A las mujeres de mi posición pocas cosas logran convencernos de los hombres. Muy pocas. Sobre todo cuando la economía es una materia que supimos dominar más discretamente que ellos, mucho antes de ser alguien digamos, cuando no éramos nadie como quien dice, cuando éramos el montón.

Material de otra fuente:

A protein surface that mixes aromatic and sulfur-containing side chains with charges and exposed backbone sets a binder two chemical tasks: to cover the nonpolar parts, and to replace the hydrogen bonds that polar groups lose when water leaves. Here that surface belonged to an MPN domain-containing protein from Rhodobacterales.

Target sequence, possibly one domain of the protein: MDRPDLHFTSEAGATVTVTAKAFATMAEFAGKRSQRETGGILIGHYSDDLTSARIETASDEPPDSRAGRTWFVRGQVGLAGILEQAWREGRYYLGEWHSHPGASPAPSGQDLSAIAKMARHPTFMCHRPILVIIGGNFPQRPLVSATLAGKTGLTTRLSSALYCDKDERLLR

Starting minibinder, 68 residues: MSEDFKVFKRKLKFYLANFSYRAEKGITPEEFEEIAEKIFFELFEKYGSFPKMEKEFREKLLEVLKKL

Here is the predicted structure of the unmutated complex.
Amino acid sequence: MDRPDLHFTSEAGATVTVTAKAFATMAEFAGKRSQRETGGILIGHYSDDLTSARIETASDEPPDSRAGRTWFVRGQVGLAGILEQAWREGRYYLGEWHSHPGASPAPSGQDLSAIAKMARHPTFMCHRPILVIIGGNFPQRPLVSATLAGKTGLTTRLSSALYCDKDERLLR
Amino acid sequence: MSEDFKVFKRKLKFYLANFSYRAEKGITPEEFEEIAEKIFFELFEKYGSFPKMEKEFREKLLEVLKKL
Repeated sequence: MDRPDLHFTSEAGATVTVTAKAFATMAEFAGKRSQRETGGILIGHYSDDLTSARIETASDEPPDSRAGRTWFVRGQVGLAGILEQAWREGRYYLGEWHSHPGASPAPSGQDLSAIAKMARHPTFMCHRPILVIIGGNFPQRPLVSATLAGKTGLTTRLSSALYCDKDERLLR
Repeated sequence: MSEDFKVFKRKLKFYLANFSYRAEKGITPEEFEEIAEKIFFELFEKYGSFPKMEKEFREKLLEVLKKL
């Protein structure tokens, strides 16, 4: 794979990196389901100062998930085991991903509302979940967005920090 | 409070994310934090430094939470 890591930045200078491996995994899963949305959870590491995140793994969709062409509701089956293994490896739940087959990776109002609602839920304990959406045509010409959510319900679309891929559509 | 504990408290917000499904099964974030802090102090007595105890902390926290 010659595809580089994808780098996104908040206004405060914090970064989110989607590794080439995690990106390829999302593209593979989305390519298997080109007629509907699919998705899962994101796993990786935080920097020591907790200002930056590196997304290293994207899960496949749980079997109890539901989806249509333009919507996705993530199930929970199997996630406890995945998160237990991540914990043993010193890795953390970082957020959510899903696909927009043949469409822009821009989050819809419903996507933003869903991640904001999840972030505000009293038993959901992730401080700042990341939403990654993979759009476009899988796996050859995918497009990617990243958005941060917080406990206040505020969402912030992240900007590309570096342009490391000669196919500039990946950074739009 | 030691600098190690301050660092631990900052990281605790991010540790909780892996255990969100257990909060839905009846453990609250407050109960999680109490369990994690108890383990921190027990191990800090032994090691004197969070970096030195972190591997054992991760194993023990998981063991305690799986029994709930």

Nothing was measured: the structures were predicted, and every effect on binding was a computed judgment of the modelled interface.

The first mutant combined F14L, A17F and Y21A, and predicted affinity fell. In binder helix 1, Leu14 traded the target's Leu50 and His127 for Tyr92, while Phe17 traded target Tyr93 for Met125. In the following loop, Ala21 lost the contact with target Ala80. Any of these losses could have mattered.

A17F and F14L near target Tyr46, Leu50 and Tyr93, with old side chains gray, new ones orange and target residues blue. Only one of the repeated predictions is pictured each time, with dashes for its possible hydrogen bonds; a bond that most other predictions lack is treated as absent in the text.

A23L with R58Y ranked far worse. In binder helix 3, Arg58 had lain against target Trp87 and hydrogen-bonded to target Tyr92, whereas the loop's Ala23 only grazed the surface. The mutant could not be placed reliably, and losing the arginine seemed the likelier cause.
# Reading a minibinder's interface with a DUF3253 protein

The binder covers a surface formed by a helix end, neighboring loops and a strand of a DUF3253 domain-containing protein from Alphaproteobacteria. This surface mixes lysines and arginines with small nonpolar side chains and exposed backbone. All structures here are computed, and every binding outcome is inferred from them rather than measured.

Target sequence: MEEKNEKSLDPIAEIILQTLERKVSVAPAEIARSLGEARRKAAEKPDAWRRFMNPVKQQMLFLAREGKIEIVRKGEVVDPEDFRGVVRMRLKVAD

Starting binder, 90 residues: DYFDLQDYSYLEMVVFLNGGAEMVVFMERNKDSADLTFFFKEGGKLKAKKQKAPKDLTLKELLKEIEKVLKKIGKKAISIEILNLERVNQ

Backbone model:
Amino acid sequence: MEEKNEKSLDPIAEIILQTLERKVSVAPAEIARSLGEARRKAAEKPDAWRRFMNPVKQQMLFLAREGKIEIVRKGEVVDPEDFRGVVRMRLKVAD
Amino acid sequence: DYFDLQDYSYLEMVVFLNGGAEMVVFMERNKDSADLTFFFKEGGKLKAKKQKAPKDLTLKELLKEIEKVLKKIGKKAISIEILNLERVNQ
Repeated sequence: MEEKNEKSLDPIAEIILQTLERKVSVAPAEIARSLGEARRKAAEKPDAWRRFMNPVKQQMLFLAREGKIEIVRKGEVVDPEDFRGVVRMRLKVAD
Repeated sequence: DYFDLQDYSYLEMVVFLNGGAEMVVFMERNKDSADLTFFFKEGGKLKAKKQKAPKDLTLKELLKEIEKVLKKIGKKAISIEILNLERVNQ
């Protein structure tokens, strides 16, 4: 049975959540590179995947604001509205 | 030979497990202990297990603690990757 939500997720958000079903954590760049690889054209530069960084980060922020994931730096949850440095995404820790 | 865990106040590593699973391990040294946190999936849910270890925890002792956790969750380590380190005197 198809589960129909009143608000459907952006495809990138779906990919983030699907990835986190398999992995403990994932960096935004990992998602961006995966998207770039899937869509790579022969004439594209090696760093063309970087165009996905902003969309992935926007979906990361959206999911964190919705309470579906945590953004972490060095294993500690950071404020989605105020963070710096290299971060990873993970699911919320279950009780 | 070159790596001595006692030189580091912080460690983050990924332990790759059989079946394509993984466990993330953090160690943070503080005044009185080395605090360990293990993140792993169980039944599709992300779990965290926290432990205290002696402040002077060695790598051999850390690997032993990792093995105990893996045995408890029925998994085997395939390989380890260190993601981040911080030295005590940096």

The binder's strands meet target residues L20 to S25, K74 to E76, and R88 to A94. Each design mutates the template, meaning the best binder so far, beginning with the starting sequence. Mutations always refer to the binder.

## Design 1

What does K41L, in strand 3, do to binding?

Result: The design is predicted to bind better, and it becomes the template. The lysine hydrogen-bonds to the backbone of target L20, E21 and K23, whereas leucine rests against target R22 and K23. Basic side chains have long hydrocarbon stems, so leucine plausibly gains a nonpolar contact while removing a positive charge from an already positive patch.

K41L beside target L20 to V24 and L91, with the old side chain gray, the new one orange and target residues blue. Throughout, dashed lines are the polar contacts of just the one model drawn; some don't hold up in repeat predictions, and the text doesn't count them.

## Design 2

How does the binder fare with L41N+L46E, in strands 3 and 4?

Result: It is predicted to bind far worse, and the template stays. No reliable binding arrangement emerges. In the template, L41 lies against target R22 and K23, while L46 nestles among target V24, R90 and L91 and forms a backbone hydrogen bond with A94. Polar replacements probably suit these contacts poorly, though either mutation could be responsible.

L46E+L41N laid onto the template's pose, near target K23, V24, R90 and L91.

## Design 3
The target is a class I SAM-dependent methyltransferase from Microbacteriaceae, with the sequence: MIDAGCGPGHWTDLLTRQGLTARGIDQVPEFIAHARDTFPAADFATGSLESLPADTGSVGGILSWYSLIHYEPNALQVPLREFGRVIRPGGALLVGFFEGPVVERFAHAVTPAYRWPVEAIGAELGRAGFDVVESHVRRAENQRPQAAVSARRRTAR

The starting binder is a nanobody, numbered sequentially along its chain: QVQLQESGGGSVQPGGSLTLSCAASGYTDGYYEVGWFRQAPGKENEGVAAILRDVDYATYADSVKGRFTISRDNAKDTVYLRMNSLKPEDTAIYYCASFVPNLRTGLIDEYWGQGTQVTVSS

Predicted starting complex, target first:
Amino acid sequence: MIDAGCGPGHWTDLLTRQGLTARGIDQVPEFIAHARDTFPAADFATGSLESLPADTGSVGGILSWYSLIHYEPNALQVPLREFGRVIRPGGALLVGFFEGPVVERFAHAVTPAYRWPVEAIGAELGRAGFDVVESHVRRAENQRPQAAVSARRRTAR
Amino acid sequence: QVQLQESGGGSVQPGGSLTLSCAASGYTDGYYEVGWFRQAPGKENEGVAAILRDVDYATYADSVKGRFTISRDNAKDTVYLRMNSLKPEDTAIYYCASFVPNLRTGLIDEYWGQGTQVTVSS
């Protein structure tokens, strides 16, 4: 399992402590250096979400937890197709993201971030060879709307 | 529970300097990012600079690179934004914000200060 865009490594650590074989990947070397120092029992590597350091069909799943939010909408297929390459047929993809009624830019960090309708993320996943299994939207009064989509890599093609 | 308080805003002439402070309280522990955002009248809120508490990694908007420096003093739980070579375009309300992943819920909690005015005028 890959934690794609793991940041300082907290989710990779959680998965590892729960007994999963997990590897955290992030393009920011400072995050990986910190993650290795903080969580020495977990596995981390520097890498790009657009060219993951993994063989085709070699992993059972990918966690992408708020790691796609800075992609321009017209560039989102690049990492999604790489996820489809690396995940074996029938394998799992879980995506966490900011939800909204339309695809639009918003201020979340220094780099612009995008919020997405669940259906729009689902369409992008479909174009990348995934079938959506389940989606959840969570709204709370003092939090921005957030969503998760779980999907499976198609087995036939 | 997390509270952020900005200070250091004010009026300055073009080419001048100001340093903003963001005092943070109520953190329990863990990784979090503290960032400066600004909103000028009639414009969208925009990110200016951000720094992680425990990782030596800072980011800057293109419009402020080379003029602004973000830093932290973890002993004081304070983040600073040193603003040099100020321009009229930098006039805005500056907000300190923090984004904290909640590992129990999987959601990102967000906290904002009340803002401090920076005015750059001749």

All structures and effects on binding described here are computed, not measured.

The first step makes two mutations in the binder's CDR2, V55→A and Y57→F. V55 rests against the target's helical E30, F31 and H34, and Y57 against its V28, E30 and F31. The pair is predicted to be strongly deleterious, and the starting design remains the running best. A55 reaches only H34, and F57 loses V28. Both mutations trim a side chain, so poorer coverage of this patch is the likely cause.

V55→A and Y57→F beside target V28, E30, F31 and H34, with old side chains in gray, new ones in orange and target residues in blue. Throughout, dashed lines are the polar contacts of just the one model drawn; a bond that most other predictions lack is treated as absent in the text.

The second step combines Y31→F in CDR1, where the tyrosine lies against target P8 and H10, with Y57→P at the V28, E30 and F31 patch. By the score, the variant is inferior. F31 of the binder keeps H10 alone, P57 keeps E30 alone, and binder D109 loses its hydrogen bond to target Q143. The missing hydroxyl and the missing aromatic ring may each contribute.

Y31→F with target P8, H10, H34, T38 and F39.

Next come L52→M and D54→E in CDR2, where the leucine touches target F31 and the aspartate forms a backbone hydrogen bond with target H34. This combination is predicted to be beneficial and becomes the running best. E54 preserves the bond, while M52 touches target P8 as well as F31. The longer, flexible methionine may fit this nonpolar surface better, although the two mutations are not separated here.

Mi marido tenía una fortuna cuantiosa y envidiable para muchos, pero cometió un grave error que con el tiempo pagó caro. Lo del singular en cuanto a las consecuencias de su error es un decir, a mí me aniquiló sentimentalmente aquel mal cálculo financiero. Mi marido había hecho mucho dinero de golpe (en dos años para ser más precisa) y eso, con el temperamento poco afable que mi marido poseía más un socio judío y traidor, lo llevó a la ruina de un día para el otro, de Tokio a Buenos Aires y de ahí, como se dice, a los caños. Con menos contactos e informantes que una, fui yo entonces quien lo salvó de ir preso diez años por desfalco y malversación de fondos públicos. Debía hacerlo, por él y por mí.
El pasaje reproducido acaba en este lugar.